The word to look for is "contributed". Report every line of the entries below that has it.

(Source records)
---

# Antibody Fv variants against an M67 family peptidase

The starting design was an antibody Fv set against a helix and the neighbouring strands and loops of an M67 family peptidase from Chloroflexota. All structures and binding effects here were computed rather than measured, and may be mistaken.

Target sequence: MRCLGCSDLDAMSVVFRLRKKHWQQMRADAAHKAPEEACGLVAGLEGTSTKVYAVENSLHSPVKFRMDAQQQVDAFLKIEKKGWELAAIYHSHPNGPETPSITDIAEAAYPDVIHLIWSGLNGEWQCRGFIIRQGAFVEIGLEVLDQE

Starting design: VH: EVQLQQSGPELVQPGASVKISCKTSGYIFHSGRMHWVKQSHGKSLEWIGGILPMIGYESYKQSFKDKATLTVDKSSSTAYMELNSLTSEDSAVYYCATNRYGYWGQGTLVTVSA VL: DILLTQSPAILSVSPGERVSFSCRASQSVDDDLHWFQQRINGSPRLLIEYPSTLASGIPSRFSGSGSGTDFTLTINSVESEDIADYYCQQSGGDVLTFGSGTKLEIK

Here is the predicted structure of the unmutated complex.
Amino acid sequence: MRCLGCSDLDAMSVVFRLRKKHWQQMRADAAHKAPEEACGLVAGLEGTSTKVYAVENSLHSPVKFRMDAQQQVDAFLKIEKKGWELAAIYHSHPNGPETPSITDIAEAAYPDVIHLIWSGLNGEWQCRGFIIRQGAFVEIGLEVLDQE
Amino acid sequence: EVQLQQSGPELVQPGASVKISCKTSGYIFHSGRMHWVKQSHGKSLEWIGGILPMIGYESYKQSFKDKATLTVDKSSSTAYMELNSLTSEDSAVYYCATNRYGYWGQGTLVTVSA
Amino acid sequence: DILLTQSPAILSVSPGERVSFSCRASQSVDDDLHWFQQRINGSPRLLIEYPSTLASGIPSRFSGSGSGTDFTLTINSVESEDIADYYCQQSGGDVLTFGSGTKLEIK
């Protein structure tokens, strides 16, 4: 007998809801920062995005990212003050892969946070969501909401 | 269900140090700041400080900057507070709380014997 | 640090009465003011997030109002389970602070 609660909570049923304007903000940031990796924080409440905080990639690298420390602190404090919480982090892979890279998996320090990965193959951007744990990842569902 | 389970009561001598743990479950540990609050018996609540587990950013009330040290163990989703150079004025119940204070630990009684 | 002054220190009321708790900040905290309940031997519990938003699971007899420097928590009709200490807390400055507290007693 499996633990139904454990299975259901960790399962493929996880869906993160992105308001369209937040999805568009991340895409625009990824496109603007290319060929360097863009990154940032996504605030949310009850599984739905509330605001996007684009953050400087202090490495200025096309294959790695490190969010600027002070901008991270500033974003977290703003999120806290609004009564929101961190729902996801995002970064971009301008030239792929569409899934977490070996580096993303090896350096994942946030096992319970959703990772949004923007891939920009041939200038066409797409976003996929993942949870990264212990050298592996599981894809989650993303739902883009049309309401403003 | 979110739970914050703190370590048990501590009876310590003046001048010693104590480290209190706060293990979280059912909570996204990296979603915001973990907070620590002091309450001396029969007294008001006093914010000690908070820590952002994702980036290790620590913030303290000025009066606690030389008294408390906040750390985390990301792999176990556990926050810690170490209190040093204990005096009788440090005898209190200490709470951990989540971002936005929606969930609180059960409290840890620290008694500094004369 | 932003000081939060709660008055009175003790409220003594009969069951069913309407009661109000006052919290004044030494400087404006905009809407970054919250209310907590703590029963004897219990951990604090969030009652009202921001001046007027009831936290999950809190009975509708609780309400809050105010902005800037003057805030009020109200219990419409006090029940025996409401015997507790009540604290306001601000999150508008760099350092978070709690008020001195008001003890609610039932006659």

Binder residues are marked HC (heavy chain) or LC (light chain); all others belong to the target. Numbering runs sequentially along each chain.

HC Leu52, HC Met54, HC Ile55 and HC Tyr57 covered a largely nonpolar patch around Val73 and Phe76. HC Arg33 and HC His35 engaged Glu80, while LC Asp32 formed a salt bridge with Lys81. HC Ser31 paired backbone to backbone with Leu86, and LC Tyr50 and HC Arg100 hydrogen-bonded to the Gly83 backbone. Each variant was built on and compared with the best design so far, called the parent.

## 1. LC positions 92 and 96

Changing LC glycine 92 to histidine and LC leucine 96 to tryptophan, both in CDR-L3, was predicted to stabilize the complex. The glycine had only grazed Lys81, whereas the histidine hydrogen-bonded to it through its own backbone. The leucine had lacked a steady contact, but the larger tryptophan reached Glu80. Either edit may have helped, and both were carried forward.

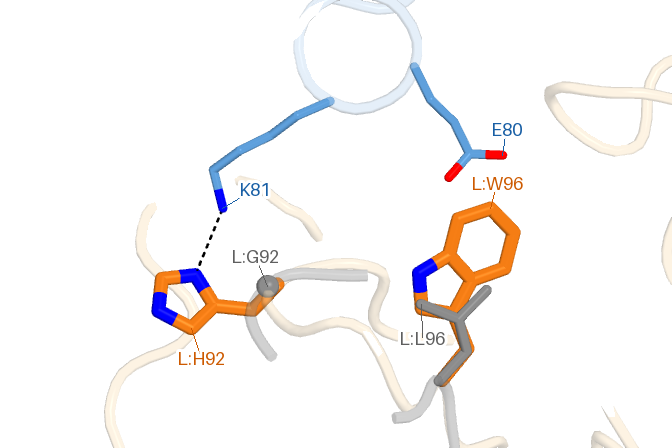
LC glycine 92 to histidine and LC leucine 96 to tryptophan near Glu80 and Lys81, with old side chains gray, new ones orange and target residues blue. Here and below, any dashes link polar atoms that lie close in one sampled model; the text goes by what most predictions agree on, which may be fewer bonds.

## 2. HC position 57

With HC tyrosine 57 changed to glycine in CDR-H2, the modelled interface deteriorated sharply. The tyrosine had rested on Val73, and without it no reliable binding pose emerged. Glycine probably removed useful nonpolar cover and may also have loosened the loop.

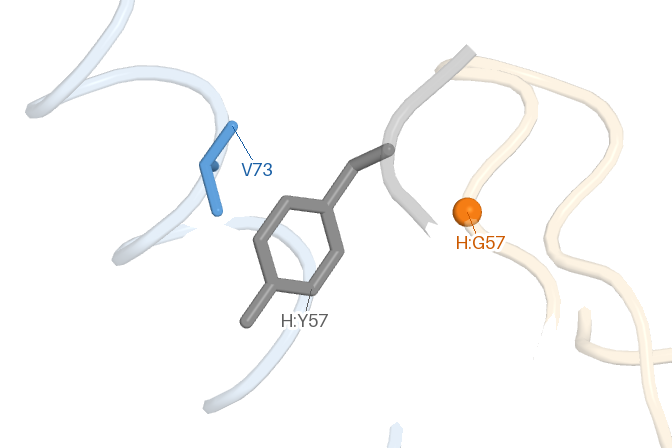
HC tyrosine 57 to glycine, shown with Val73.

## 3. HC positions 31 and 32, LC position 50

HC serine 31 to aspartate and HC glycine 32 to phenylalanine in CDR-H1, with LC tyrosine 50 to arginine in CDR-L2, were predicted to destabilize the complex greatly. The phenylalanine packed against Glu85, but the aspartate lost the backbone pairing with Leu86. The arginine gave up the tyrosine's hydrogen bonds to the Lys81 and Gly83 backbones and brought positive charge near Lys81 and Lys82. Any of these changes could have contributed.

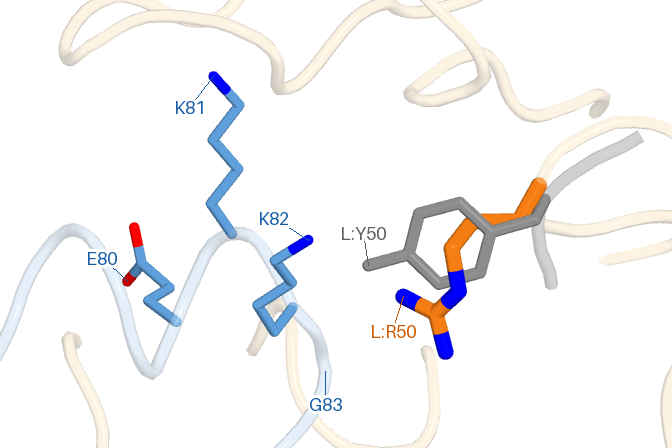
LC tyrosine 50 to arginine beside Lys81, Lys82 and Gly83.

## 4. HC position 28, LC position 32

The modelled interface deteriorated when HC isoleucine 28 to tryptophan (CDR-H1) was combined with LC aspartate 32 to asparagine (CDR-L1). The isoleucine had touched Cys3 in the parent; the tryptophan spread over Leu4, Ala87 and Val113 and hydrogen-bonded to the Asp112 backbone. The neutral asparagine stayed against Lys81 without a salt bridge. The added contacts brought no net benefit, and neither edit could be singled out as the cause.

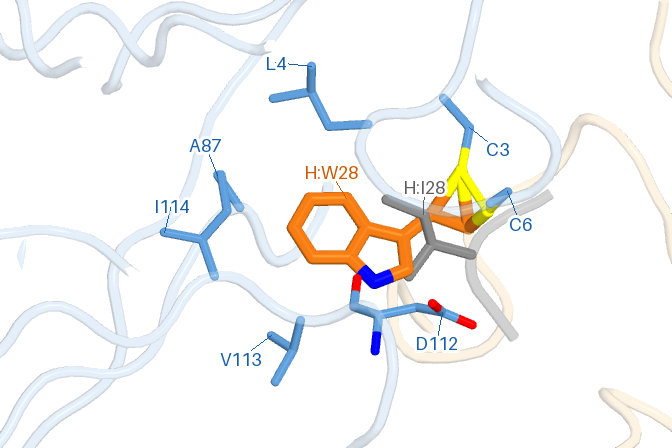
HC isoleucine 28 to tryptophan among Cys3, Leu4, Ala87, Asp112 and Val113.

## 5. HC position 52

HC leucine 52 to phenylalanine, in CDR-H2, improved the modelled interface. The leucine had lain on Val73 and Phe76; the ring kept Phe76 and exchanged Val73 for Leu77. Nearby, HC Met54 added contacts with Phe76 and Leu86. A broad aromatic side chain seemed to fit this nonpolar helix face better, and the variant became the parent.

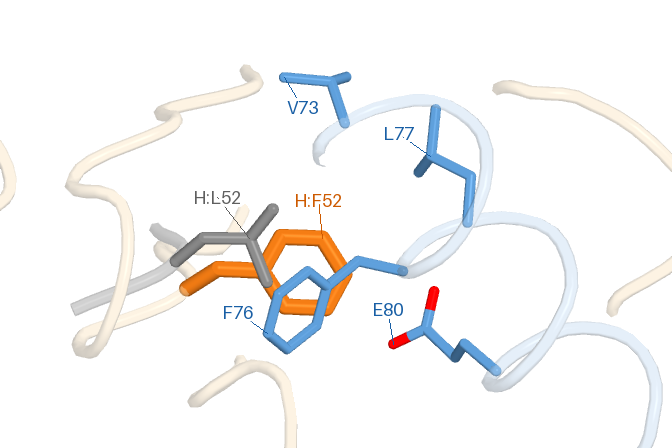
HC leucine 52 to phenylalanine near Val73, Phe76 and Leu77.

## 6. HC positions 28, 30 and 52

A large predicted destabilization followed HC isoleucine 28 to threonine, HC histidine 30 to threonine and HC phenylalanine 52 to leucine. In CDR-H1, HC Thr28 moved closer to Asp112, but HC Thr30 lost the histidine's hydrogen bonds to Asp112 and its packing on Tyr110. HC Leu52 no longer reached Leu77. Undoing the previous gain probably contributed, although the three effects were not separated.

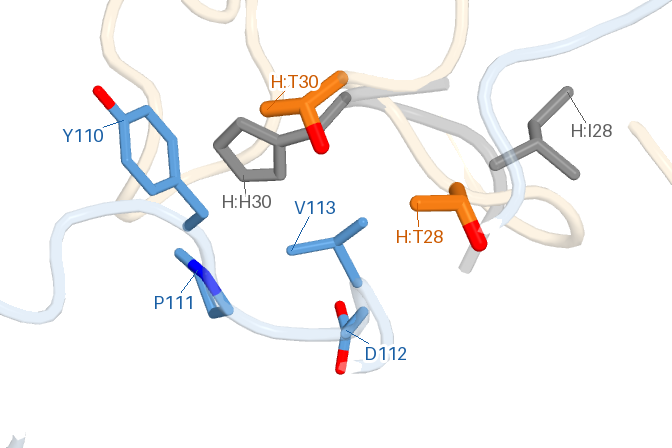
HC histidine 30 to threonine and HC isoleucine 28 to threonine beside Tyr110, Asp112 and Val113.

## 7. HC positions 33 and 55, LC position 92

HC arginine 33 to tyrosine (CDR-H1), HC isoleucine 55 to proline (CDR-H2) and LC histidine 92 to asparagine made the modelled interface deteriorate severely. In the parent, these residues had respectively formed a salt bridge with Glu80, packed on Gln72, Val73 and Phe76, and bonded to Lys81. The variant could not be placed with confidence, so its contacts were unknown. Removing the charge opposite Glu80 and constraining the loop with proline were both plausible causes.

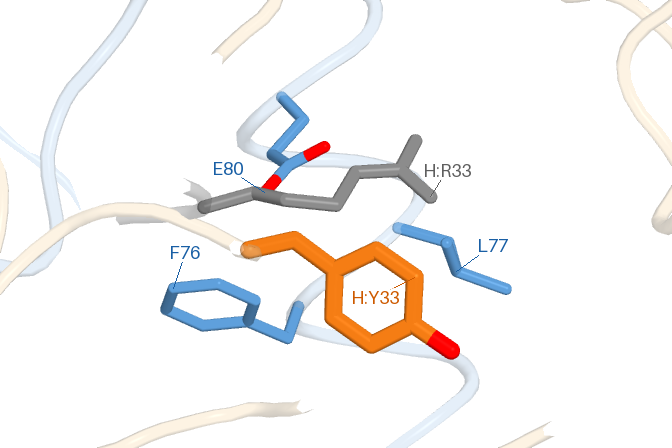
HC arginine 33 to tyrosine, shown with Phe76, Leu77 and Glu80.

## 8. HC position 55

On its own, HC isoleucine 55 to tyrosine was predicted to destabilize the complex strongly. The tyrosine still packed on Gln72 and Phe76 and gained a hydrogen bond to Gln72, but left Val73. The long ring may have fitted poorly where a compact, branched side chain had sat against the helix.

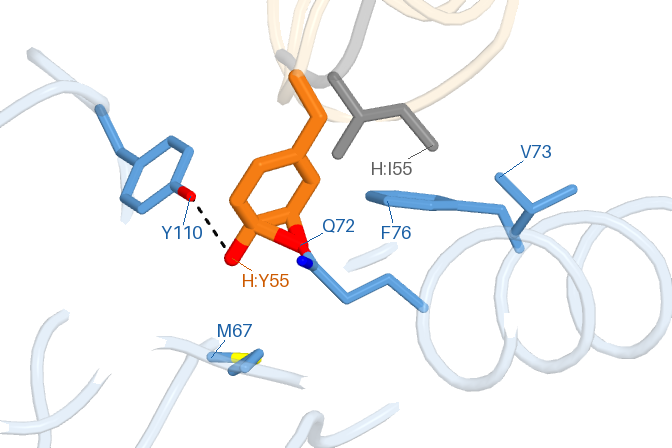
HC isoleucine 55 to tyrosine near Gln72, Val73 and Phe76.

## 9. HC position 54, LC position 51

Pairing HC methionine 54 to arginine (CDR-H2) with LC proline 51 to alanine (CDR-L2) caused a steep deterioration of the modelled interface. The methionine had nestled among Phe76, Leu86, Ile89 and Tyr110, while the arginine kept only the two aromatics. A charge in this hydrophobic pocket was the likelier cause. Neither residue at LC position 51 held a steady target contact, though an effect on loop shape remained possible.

---

Exercise output:
HC serine 31 to aspartate and HC glycine 32 to phenylalanine in CDR-H1, with LC tyrosine 50 to arginine in CDR-L2, were predicted to destabilize the complex greatly. The phenylalanine packed against Glu85, but the aspartate lost the backbone pairing with Leu86. The arginine gave up the tyrosine's hydrogen bonds to the Lys81 and Gly83 backbones and brought positive charge near Lys81 and Lys82. Any of these changes could have contributed.
A large predicted destabilization followed HC isoleucine 28 to threonine, HC histidine 30 to threonine and HC phenylalanine 52 to leucine. In CDR-H1, HC Thr28 moved closer to Asp112, but HC Thr30 lost the histidine's hydrogen bonds to Asp112 and its packing on Tyr110. HC Leu52 no longer reached Leu77. Undoing the previous gain probably contributed, although the three effects were not separated.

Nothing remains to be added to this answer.